Cable prowls Hollywood sound stages
| New York
Hollywood: The Golden Years A&E/cable, Sunday, 10-11 p.m. (Repeated 2 a.m. and Aug. 20, 11 a.m.) Narrator: Ed Asner. Producers: Charles Chabot and Rosemary Wilton for BBC. While commercial television continues to plod its way through the summer doldrums with reruns of old movies, cable TV steals the spotlight this Sunday with an entertaining new series.
As soon as narrator Ed Asner started walking through the sound stages of RKO Radio Pictures in ``Hollywood: The Golden Years,'' I suspected I was in for a treat.
Then, as he described the talent assembled at RKO - the studio ``where Fred Astaire and Ginger Rogers danced, where Katharine Hepburn and Cary Grant sang to a leopard, where King Kong made off with Fay Wray, where the hunchback Charles Laughton cried out for sanctuary, where 25-year-old Orson Welles made cinematic history with `Citizen Kane,''' - I was certain of it.
The premi`ere episode of this six-part series is titled ``The Birth of a Titan,'' and in the succeeding five episodes viewers will be treated to studio history not only through film clips but background information from people who were there, interviews with the stars, office memos, and, well, gossip is the word for it.
Mr.

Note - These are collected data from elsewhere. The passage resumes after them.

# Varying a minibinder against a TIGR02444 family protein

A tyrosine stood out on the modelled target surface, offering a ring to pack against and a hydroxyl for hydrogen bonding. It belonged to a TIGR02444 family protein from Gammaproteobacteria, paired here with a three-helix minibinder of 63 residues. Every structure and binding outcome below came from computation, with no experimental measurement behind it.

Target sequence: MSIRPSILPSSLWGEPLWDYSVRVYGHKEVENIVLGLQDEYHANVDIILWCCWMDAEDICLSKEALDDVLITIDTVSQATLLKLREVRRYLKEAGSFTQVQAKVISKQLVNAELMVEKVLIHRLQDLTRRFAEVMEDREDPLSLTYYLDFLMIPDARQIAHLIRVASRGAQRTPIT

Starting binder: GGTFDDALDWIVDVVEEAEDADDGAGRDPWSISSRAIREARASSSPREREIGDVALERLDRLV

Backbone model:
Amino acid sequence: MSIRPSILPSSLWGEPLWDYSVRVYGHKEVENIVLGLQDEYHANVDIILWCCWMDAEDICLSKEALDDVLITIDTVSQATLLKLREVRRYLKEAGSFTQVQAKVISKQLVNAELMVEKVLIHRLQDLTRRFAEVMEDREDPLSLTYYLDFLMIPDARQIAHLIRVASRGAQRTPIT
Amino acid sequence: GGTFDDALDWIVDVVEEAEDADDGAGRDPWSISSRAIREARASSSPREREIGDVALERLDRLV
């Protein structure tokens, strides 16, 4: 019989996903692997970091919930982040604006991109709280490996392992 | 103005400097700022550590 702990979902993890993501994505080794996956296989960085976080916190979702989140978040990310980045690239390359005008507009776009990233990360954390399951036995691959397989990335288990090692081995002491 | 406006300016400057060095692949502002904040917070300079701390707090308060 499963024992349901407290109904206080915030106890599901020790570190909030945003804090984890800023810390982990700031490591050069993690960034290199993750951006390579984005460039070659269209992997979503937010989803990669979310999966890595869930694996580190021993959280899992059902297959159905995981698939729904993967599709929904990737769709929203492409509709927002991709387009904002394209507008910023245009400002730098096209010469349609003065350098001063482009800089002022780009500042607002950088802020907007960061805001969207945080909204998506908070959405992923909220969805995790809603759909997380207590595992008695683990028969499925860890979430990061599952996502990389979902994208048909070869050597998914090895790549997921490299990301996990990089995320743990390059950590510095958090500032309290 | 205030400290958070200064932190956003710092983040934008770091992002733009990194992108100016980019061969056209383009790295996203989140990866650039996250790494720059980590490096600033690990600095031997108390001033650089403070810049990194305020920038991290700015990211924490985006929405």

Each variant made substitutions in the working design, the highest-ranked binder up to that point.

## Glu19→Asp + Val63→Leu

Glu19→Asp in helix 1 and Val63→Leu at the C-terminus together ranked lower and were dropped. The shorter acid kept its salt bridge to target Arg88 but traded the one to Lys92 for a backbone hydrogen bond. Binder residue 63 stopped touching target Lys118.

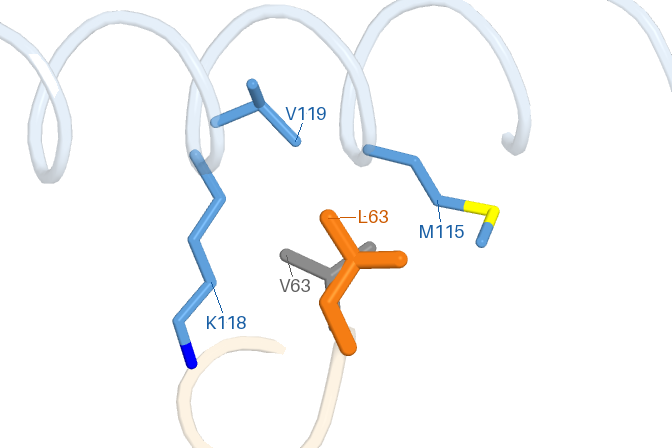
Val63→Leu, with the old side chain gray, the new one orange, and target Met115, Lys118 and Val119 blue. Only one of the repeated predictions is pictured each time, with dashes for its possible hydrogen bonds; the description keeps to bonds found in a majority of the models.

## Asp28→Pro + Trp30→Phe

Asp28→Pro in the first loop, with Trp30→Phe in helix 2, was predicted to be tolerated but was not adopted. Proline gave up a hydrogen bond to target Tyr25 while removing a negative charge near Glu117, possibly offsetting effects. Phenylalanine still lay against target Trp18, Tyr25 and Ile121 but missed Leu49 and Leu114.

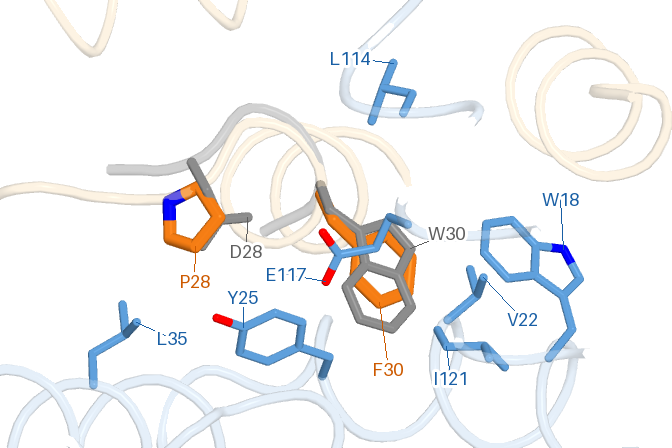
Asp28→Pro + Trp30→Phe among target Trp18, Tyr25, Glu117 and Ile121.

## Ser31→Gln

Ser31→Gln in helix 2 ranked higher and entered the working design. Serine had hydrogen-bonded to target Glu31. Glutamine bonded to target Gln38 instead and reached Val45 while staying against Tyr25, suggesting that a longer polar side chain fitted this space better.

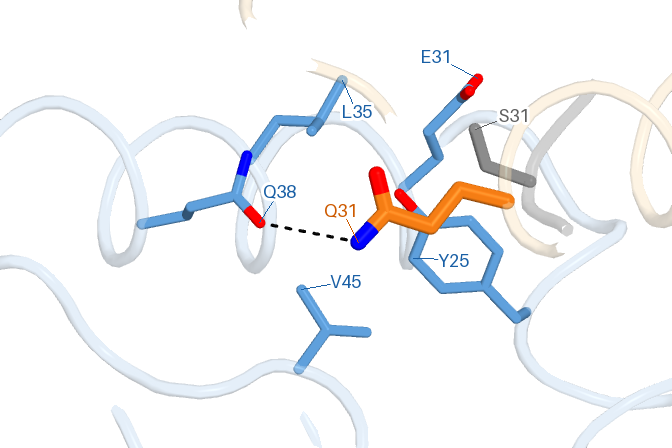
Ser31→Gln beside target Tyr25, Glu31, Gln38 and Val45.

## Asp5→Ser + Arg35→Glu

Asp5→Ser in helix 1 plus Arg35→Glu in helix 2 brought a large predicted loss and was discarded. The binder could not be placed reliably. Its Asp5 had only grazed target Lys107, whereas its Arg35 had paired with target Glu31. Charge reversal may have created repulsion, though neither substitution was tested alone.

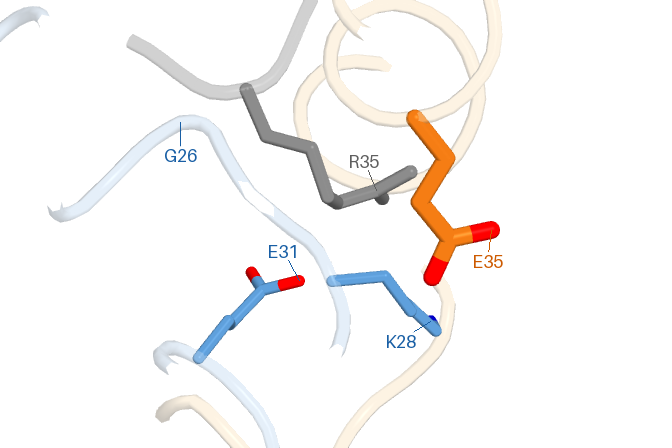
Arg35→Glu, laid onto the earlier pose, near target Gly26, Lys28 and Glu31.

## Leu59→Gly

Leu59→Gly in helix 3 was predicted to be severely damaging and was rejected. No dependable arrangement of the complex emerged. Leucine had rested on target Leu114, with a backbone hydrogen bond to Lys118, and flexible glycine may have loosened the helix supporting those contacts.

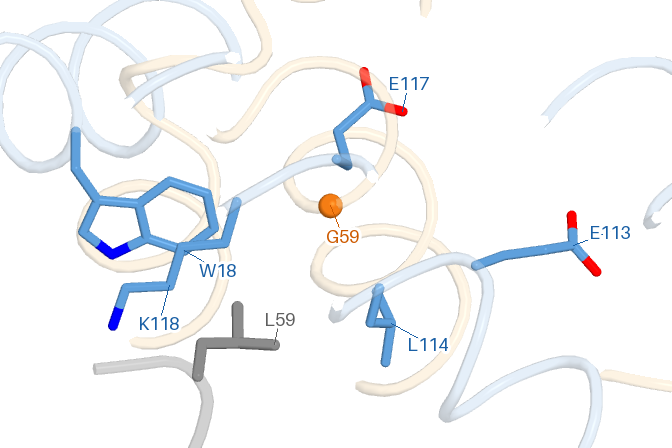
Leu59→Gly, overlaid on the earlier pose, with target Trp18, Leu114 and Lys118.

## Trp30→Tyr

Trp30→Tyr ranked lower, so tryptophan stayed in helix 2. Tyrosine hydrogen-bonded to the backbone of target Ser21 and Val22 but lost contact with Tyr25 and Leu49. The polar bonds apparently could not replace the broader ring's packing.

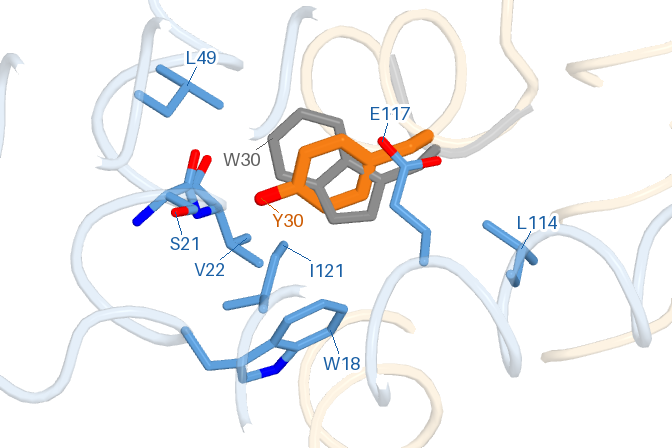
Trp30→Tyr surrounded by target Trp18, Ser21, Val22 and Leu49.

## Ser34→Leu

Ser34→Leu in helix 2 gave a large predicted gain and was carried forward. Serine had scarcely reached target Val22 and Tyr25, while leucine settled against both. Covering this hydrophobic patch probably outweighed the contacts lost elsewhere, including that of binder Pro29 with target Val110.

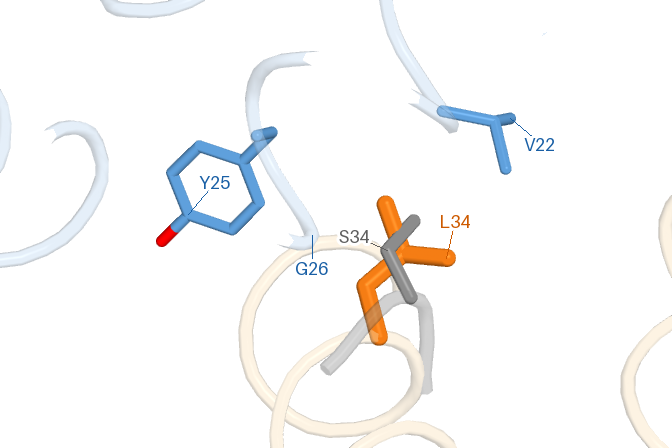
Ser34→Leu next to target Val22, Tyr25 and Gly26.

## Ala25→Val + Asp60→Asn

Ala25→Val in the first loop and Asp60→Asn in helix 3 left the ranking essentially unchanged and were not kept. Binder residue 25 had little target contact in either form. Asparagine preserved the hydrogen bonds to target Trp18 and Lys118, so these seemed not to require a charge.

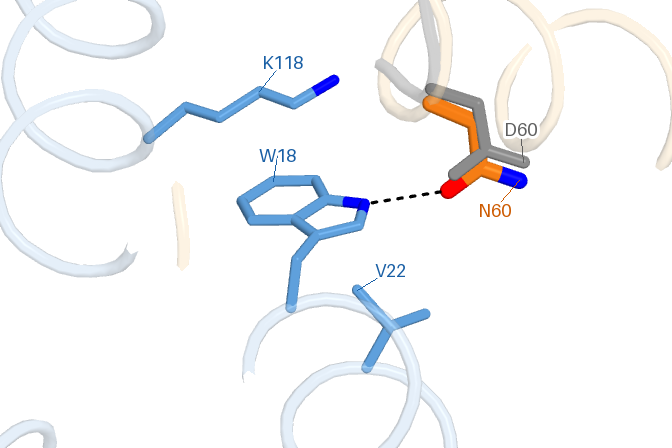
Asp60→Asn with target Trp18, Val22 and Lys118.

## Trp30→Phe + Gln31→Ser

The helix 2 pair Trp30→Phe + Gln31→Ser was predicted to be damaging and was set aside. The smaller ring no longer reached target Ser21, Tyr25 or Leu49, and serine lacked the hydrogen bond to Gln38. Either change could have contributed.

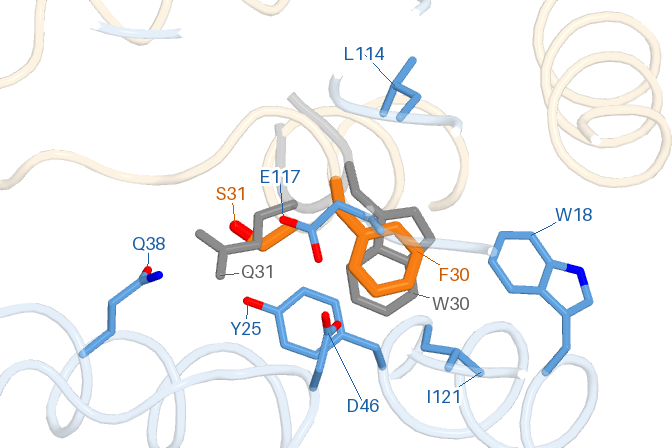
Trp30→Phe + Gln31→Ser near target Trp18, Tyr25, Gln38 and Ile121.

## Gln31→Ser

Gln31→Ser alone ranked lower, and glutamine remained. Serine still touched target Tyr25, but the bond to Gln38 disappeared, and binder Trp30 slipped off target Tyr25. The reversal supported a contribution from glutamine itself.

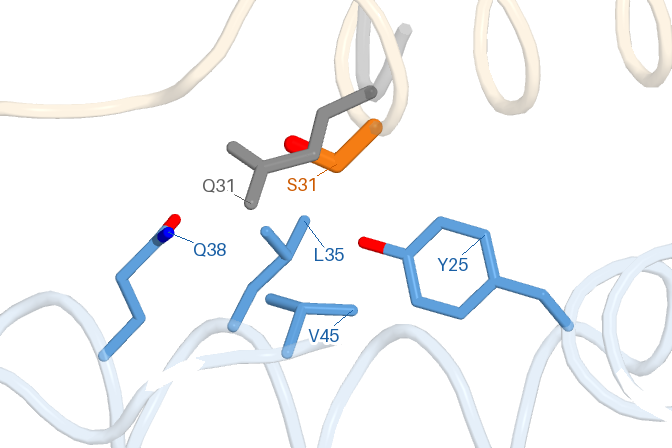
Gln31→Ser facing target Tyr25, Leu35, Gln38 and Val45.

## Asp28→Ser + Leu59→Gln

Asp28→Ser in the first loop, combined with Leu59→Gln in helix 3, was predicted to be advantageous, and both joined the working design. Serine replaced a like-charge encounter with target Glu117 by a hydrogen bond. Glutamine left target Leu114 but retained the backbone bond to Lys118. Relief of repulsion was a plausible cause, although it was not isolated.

Asner admits at the start that ``many of the best and quite a few of the worst moments in talking pictures took place on these stages'' as he delves into the archives and into the public and private life of RKO Radio.
The series begins with Rudy Vallee, who, captured on camera at 84, boasts about his appeal with the opposite sex, as the film shows awful scenes from his awful film ``The Vagabond Lover,'' his first and last film for RKO.
Then, with the help of inside stories from technicians as well as Fay Wray and director Merian C. Cooper's wife and secretary, we learn how ``King Kong'' was made. Soon, we are joining a chorus line on the wing of a small plane dancing the famous ``Flying Down to Rio'' production number, with wind machines buzzing.
Just a little of the beginning of the reign of Katharine Hepburn and Fred Astaire and Ginger Rogers whets the appetite for Segment 2. I have seen that, and, to my mind, the clips of Astaire-Rogers films, together with frank talk by both Fred and Ginger, alone, make that segment worth watching.